BEGIN Supplied entries

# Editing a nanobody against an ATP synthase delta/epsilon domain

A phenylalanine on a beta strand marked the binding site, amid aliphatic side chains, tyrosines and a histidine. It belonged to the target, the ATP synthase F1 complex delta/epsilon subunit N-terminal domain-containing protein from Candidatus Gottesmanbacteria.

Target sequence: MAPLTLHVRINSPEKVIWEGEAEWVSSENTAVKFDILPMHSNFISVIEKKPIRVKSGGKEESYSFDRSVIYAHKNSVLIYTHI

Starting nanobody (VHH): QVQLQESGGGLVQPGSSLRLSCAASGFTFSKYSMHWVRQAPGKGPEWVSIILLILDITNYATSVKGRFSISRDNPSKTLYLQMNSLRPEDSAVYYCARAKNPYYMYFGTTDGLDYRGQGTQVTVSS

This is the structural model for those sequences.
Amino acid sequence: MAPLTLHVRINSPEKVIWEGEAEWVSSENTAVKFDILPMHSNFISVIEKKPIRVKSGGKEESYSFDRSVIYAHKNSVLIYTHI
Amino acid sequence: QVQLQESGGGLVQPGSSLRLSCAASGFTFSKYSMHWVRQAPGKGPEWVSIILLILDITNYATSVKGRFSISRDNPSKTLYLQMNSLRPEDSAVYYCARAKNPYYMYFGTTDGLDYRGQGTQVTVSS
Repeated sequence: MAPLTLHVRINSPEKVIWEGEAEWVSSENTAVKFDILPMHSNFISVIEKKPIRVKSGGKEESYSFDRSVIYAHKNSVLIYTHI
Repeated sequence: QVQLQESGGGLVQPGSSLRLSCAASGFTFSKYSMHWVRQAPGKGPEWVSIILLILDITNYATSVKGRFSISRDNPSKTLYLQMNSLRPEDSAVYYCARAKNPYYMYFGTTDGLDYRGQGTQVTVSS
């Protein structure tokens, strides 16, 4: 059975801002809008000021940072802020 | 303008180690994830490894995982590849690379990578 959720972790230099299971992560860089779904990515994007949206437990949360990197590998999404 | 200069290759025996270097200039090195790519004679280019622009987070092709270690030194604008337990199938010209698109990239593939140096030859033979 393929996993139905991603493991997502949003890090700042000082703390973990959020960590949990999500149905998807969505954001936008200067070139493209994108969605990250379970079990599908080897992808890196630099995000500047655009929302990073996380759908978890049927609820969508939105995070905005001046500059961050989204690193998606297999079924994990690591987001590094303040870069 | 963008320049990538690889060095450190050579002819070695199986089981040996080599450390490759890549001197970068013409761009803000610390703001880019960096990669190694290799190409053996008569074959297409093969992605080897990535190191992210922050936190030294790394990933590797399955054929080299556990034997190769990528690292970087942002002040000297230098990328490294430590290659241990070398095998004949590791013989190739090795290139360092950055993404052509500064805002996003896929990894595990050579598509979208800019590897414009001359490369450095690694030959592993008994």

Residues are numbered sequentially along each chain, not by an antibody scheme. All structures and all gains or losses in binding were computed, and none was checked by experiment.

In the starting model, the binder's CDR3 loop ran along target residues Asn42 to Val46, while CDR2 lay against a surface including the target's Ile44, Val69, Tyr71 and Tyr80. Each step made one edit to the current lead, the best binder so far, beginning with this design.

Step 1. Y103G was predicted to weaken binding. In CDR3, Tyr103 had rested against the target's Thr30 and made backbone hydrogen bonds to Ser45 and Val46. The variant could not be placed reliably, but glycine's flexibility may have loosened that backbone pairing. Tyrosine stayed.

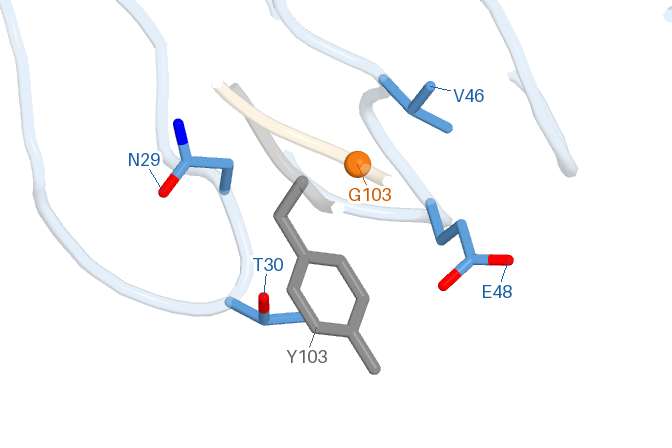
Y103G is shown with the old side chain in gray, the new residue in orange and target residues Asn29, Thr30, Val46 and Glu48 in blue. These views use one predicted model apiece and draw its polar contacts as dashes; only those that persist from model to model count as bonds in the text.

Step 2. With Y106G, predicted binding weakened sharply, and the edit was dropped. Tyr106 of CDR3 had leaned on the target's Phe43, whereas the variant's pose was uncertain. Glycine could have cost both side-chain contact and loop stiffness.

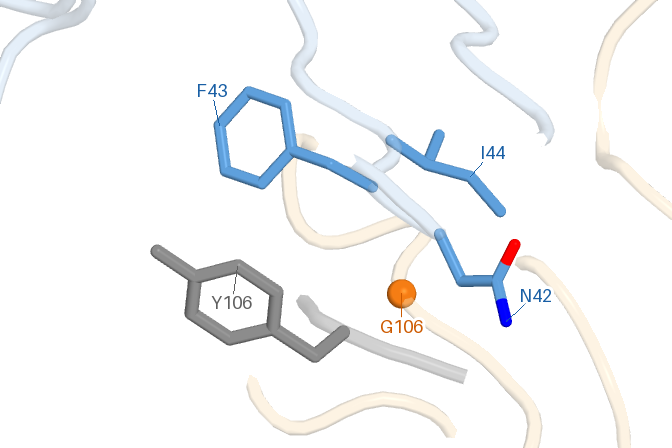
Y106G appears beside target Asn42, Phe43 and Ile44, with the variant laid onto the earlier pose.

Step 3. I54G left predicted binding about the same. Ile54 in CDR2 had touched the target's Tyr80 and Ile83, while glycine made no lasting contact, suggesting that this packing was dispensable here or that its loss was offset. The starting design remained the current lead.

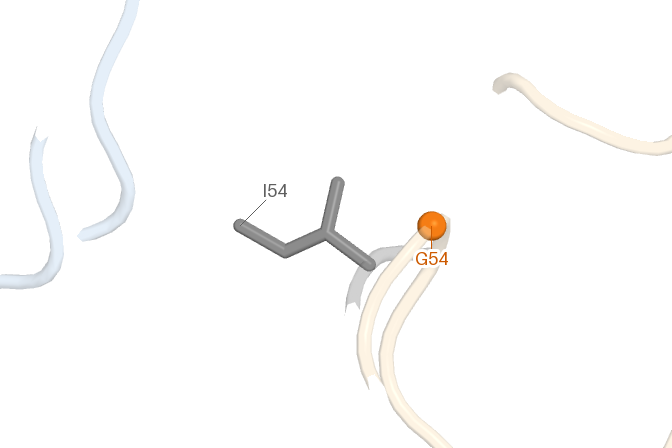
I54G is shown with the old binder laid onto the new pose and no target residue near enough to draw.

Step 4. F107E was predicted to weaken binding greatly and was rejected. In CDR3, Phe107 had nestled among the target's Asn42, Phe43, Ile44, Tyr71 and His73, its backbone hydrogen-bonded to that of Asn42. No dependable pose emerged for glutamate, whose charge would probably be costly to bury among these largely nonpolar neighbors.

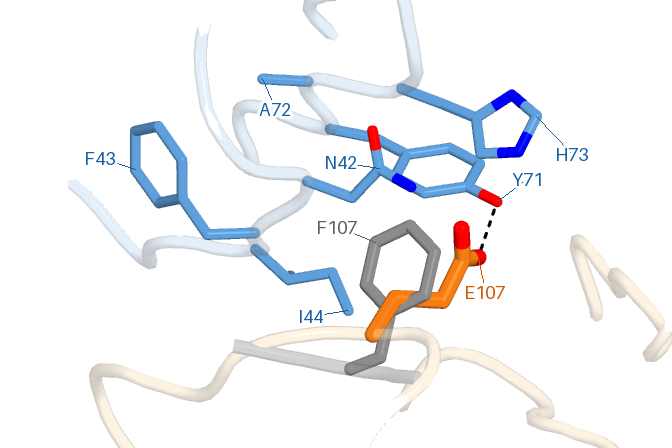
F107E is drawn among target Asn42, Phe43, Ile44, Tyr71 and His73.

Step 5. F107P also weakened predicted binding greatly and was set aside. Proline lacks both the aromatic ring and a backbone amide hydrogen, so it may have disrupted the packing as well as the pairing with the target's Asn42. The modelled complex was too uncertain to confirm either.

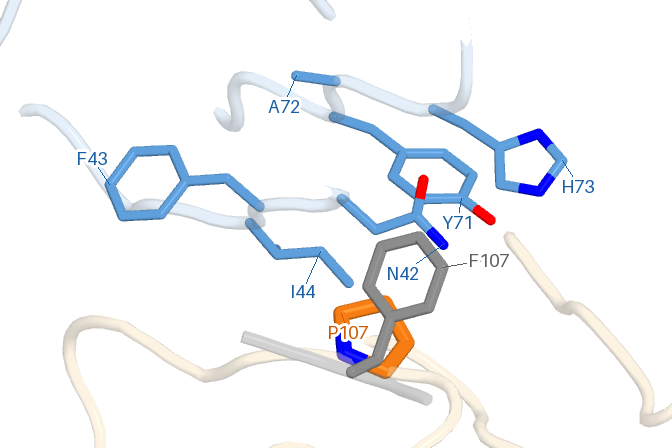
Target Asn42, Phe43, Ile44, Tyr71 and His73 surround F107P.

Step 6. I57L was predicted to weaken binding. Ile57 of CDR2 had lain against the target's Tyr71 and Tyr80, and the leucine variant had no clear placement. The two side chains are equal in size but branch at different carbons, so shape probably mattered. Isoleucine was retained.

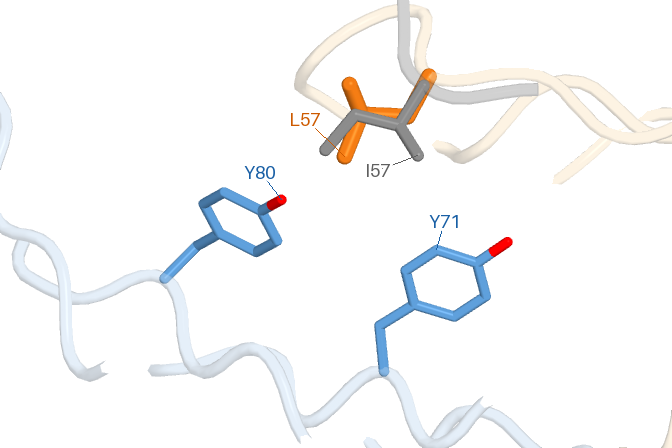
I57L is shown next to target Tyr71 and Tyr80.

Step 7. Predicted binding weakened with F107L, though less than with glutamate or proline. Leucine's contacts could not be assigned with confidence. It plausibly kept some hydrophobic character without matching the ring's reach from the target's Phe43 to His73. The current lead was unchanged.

END Supplied entries

Task to complete: Each line of the data that holds "probably" should be reported.

Result for this exercise:
Step 4. F107E was predicted to weaken binding greatly and was rejected. In CDR3, Phe107 had nestled among the target's Asn42, Phe43, Ile44, Tyr71 and His73, its backbone hydrogen-bonded to that of Asn42. No dependable pose emerged for glutamate, whose charge would probably be costly to bury among these largely nonpolar neighbors.
Step 6. I57L was predicted to weaken binding. Ile57 of CDR2 had lain against the target's Tyr71 and Tyr80, and the leucine variant had no clear placement. The two side chains are equal in size but branch at different carbons, so shape probably mattered. Isoleucine was retained.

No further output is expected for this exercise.